A further problem is of monozygous pregnancies arising from single embryo transfer. These are clearly unpreventable, but have a very high risk of pregnancy complications. There has been a suggestion these are more common after blastocyst culture and transfer and it is possible that early transfer, such as at cleavage stage, may work better. However, selection of a superior embryo for implantation is more difficult at this stage. New technologies – such as metabolomics of the culture media, continuous imaging of the embryo development and evaluation of microRNA from the embryo – remain to be shown to be valuable.

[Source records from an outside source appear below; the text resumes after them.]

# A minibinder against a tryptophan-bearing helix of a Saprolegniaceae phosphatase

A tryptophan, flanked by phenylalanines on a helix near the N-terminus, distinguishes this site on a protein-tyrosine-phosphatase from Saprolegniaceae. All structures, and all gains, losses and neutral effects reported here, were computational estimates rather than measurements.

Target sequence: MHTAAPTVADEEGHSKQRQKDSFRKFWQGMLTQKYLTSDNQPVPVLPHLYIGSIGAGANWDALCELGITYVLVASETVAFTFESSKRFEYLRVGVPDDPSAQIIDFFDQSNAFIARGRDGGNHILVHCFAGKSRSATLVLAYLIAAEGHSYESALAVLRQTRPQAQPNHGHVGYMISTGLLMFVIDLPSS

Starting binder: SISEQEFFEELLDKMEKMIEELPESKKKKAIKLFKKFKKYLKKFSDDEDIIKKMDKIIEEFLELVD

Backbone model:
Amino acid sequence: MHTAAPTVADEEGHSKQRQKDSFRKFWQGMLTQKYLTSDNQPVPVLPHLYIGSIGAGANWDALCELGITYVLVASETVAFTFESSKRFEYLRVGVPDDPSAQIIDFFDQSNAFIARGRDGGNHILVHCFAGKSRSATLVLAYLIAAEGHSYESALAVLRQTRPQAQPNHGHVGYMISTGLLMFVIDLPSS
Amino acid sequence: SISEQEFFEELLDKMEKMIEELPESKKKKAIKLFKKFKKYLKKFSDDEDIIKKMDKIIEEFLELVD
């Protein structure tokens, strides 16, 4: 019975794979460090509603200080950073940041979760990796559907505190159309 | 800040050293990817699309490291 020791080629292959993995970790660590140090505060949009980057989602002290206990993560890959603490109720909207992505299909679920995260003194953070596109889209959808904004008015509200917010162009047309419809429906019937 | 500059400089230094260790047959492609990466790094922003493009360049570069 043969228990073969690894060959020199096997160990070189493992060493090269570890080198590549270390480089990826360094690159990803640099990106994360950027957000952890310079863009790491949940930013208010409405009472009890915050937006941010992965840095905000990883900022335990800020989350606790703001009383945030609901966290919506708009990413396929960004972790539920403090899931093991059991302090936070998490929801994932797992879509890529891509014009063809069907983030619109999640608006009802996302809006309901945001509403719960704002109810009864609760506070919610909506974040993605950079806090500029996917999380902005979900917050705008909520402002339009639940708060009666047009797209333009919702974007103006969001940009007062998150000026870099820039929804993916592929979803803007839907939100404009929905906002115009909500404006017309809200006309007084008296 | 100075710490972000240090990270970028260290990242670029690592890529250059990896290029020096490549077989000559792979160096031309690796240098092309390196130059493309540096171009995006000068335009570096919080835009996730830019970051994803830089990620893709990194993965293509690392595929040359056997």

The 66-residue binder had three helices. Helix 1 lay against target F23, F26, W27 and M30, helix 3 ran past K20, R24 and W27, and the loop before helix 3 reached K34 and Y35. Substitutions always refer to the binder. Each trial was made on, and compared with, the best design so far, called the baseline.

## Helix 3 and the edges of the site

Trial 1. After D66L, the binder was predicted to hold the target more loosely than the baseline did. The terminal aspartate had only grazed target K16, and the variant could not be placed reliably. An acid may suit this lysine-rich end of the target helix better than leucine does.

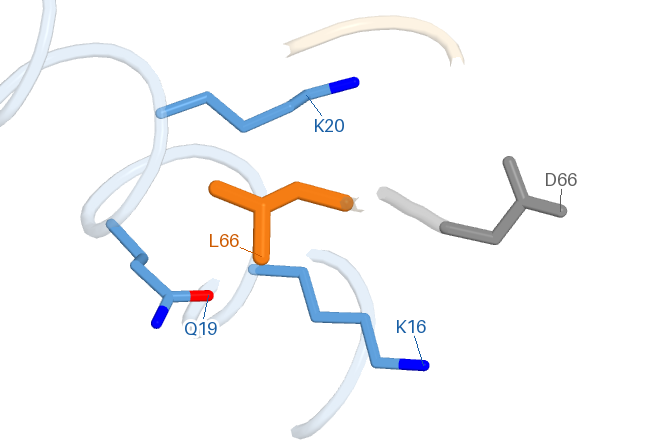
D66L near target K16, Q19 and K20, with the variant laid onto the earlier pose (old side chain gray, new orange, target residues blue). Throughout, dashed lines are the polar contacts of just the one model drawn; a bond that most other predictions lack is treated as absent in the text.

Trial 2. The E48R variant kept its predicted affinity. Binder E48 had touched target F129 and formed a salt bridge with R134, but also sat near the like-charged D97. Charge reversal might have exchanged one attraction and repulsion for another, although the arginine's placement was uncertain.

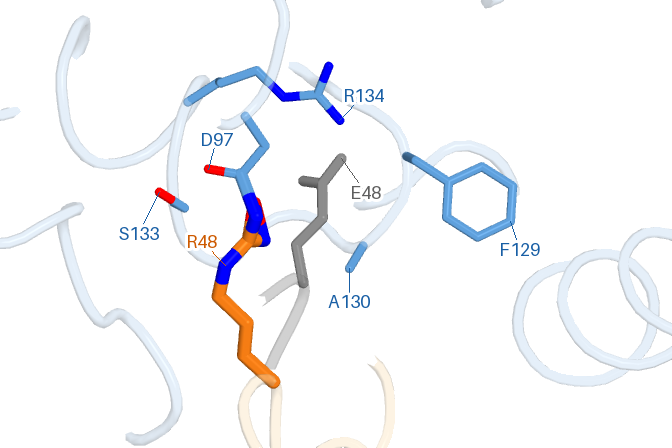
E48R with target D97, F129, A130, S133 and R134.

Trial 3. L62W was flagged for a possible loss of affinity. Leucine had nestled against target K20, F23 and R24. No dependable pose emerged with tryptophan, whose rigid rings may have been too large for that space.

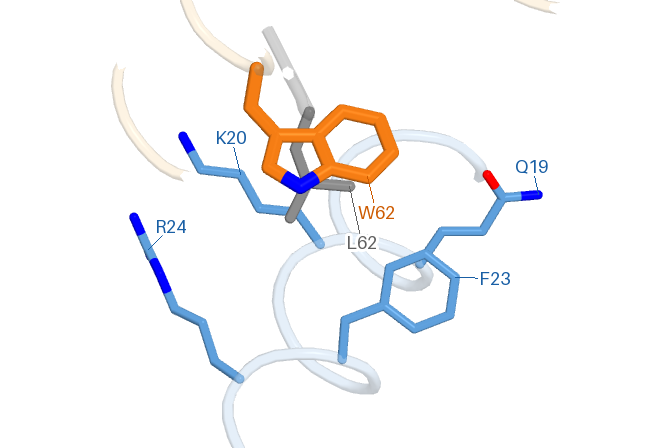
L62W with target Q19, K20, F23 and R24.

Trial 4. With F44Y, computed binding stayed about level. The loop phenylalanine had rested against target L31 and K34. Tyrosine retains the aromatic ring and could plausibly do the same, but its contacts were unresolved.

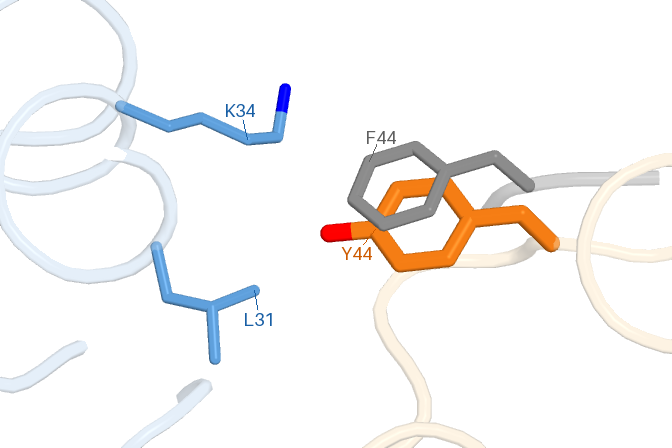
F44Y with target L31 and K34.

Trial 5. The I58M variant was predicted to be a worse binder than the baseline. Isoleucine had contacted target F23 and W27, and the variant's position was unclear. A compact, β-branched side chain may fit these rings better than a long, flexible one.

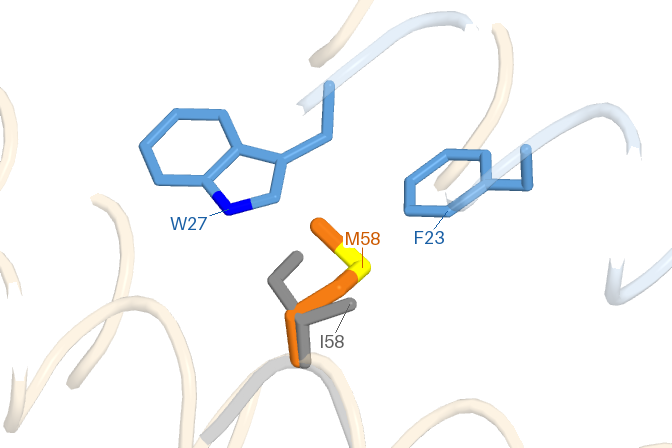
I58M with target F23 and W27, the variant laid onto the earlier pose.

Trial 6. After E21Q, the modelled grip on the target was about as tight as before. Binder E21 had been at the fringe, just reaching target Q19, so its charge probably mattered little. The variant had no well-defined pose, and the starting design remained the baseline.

Other problems remain in reproductive medicine relating to multiple pregnancy. Ovulation induction with clomiphene, letrozole and follicle stimulating hormone (FSH) is still widely practised and unless monitored carefully, can lead to multiple ovulations and increased multiple pregnancy rates. The practice of intrauterine insemination (IUI) using FSH is still used in Australia and there have been several well-publicised cases of women producing more than one fetus on IUI, including one woman who had ten children in two IUI and one IVF pregnancies. In the strong belief that multiple pregnancies are not ideal, many practitioners have virtually abandoned ovulation induction to use IVF, which they believe is better for their patient in terms of speed and reducing the multiple pregnancy rate and, at the same time, is more financially advantageous for clinics. This has led to underskilling of our new trainees in reproductive medicine in ovulation induction, leading to earlier use of IVF than is required if an experienced practitioner had used monitored oral drugs or gonadotrophins instead. Most experienced practitioners of FSH ovulation induction report multiple pregnancies to be around the rates of single embryo IVF.³

Responses to the ‘Octomom’ news ran the gamut: from academic papers and political discussion to salacious stories, and pictures, in the gutter press.

Australia and New Zealand have led the way in the world in responsible practises in IVF, particularly relating to the use of single embryos. Any unravelling of the financial incentives for patients to practice this will lead to a rise in multiple pregnancy rate and corresponding implications for health costs and safety.